[Entries taken from a collection]

===

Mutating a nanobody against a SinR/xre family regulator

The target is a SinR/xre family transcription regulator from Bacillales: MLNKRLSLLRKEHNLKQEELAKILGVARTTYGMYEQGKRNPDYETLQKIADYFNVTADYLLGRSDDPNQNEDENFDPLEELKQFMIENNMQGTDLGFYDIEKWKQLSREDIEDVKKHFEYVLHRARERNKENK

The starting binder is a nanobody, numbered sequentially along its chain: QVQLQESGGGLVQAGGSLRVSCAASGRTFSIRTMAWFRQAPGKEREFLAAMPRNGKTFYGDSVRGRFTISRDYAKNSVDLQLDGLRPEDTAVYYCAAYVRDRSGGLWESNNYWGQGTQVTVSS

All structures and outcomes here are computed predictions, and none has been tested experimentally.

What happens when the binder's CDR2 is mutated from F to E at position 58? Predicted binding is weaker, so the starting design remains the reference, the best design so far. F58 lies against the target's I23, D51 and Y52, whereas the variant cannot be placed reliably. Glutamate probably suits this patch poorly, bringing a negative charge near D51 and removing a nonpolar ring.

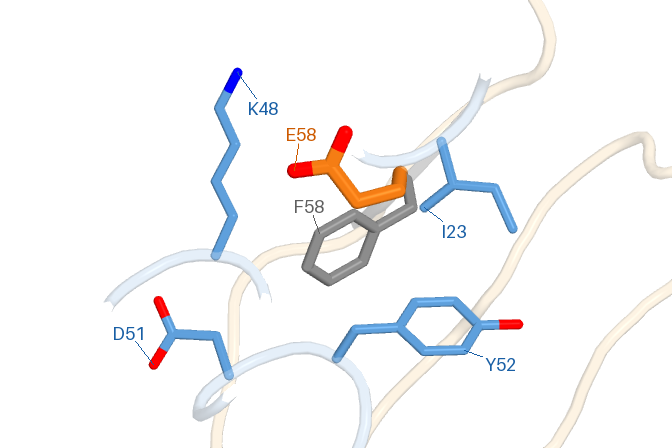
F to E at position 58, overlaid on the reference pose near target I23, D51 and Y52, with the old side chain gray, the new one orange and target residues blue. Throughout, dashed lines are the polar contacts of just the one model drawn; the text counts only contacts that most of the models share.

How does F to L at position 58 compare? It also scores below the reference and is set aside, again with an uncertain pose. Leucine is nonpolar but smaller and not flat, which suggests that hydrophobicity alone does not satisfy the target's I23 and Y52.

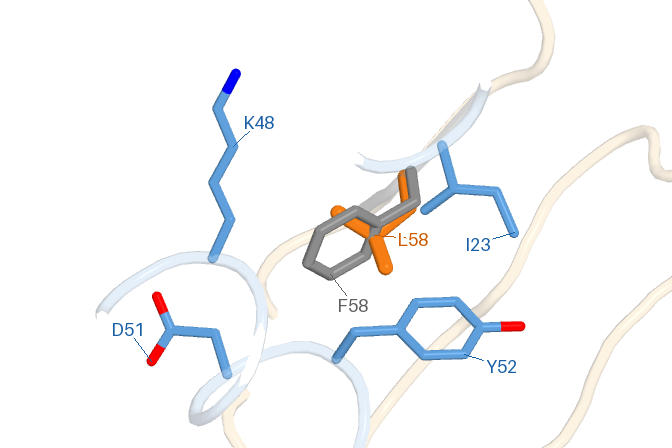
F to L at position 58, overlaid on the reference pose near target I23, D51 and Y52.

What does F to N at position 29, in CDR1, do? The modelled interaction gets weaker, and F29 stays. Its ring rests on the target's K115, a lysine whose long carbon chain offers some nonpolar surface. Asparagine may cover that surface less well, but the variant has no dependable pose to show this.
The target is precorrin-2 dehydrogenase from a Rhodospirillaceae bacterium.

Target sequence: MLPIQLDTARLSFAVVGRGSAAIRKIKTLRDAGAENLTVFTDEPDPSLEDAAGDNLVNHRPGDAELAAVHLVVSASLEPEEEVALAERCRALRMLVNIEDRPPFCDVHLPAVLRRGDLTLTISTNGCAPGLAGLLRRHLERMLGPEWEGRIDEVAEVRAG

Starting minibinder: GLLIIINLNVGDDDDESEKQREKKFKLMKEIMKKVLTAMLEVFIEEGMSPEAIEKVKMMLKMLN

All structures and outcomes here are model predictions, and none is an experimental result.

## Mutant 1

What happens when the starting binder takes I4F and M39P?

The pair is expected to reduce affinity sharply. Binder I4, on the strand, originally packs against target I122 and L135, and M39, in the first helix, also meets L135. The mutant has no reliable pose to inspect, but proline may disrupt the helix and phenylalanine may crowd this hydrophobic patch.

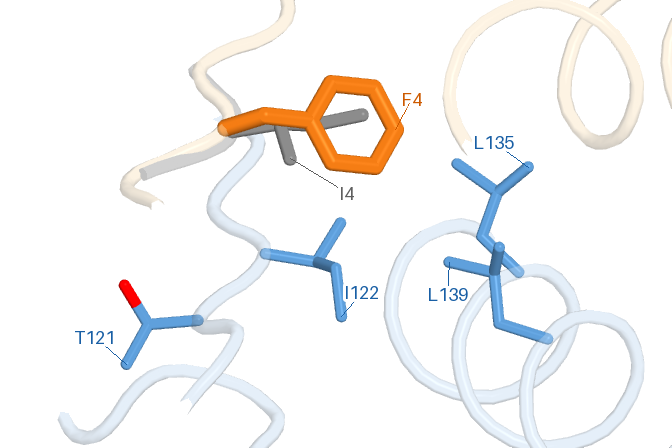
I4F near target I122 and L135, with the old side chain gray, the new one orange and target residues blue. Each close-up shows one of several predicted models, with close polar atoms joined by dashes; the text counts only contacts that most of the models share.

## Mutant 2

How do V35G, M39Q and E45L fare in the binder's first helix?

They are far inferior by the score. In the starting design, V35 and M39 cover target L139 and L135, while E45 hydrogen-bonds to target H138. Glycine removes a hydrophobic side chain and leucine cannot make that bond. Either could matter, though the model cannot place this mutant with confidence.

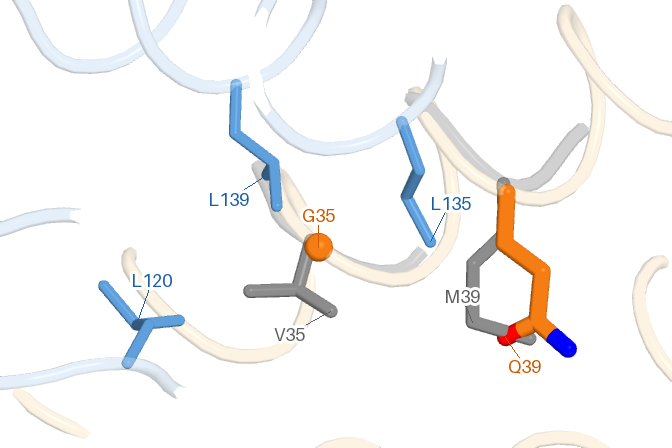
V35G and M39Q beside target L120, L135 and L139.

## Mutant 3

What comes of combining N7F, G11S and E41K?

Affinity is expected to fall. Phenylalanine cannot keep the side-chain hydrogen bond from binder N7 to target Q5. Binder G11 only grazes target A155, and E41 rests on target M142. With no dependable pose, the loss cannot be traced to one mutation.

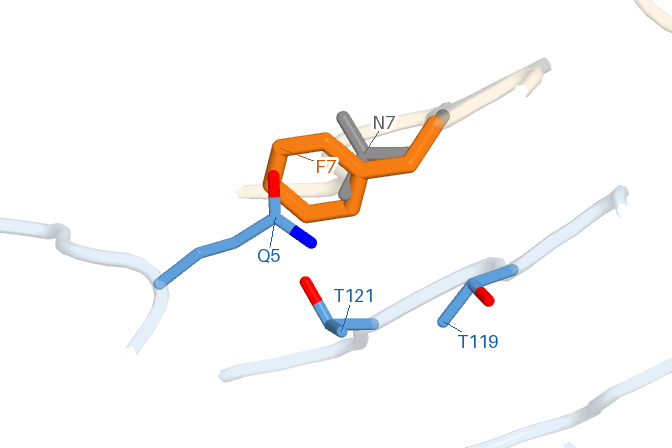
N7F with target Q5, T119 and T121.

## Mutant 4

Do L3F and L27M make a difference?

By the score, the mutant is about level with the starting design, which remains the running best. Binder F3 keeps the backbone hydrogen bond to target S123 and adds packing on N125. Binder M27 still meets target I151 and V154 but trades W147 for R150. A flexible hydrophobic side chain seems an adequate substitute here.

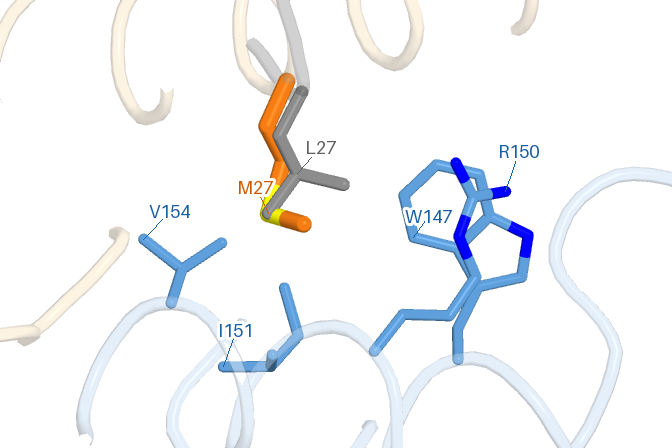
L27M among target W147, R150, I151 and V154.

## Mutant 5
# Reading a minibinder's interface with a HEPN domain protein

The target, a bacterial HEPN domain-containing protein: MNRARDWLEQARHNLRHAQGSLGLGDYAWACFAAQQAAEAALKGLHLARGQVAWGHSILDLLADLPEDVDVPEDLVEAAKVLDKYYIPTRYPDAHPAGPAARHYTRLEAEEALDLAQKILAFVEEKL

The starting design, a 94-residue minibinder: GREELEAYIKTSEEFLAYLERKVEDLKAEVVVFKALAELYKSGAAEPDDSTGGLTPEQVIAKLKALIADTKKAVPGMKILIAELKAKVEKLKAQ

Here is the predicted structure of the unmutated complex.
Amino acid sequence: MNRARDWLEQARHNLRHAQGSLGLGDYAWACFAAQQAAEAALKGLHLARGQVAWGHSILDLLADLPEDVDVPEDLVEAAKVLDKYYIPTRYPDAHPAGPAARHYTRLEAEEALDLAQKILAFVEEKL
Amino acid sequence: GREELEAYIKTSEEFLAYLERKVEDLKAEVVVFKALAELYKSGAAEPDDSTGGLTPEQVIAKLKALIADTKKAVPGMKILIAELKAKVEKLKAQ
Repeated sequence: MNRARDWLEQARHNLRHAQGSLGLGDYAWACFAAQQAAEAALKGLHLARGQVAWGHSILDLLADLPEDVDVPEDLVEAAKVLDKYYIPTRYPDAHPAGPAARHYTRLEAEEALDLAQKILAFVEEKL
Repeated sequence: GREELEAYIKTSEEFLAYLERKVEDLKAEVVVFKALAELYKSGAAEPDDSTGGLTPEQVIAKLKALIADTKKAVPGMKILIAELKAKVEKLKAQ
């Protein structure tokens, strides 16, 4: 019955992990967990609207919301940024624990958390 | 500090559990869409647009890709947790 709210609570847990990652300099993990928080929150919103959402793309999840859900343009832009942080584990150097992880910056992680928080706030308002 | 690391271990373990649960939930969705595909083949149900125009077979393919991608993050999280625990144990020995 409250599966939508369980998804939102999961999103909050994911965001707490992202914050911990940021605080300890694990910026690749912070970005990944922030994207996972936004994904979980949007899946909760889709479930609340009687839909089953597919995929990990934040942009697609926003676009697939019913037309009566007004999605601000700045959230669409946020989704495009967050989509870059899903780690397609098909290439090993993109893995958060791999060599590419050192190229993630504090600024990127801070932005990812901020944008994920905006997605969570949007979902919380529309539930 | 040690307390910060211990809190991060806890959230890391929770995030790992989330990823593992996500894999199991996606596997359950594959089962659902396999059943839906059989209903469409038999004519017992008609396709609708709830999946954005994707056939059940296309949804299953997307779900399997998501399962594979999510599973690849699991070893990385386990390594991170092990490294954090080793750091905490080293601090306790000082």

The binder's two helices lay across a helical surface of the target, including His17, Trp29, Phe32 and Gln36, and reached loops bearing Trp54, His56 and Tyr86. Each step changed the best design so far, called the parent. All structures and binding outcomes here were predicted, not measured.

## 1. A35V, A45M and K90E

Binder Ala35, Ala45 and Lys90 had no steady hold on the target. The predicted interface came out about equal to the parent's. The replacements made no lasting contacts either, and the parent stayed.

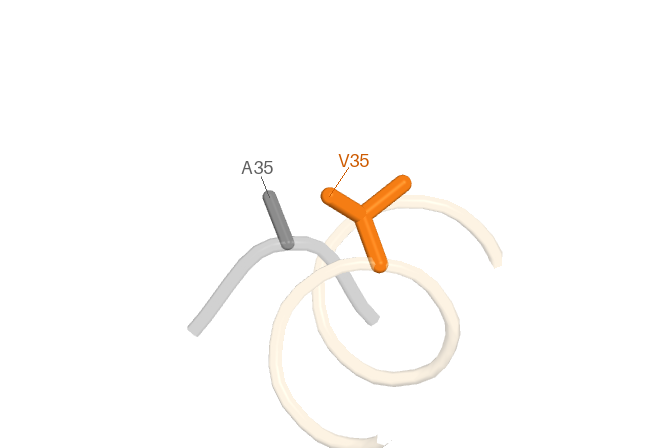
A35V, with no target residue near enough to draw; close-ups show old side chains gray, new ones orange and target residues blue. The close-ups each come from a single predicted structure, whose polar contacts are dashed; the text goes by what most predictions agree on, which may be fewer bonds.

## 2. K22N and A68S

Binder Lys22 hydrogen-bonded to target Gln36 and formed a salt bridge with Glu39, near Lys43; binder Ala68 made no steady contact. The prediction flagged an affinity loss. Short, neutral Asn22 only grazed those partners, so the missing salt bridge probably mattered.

===

> _Exercise description_:
Up to and including the line with "The starting binder is", print every line of the records from the start.

> _Written response_:
Mutating a nanobody against a SinR/xre family regulator

The target is a SinR/xre family transcription regulator from Bacillales: MLNKRLSLLRKEHNLKQEELAKILGVARTTYGMYEQGKRNPDYETLQKIADYFNVTADYLLGRSDDPNQNEDENFDPLEELKQFMIENNMQGTDLGFYDIEKWKQLSREDIEDVKKHFEYVLHRARERNKENK

The starting binder is a nanobody, numbered sequentially along its chain: QVQLQESGGGLVQAGGSLRVSCAASGRTFSIRTMAWFRQAPGKEREFLAAMPRNGKTFYGDSVRGRFTISRDYAKNSVDLQLDGLRPEDTAVYYCAAYVRDRSGGLWESNNYWGQGTQVTVSS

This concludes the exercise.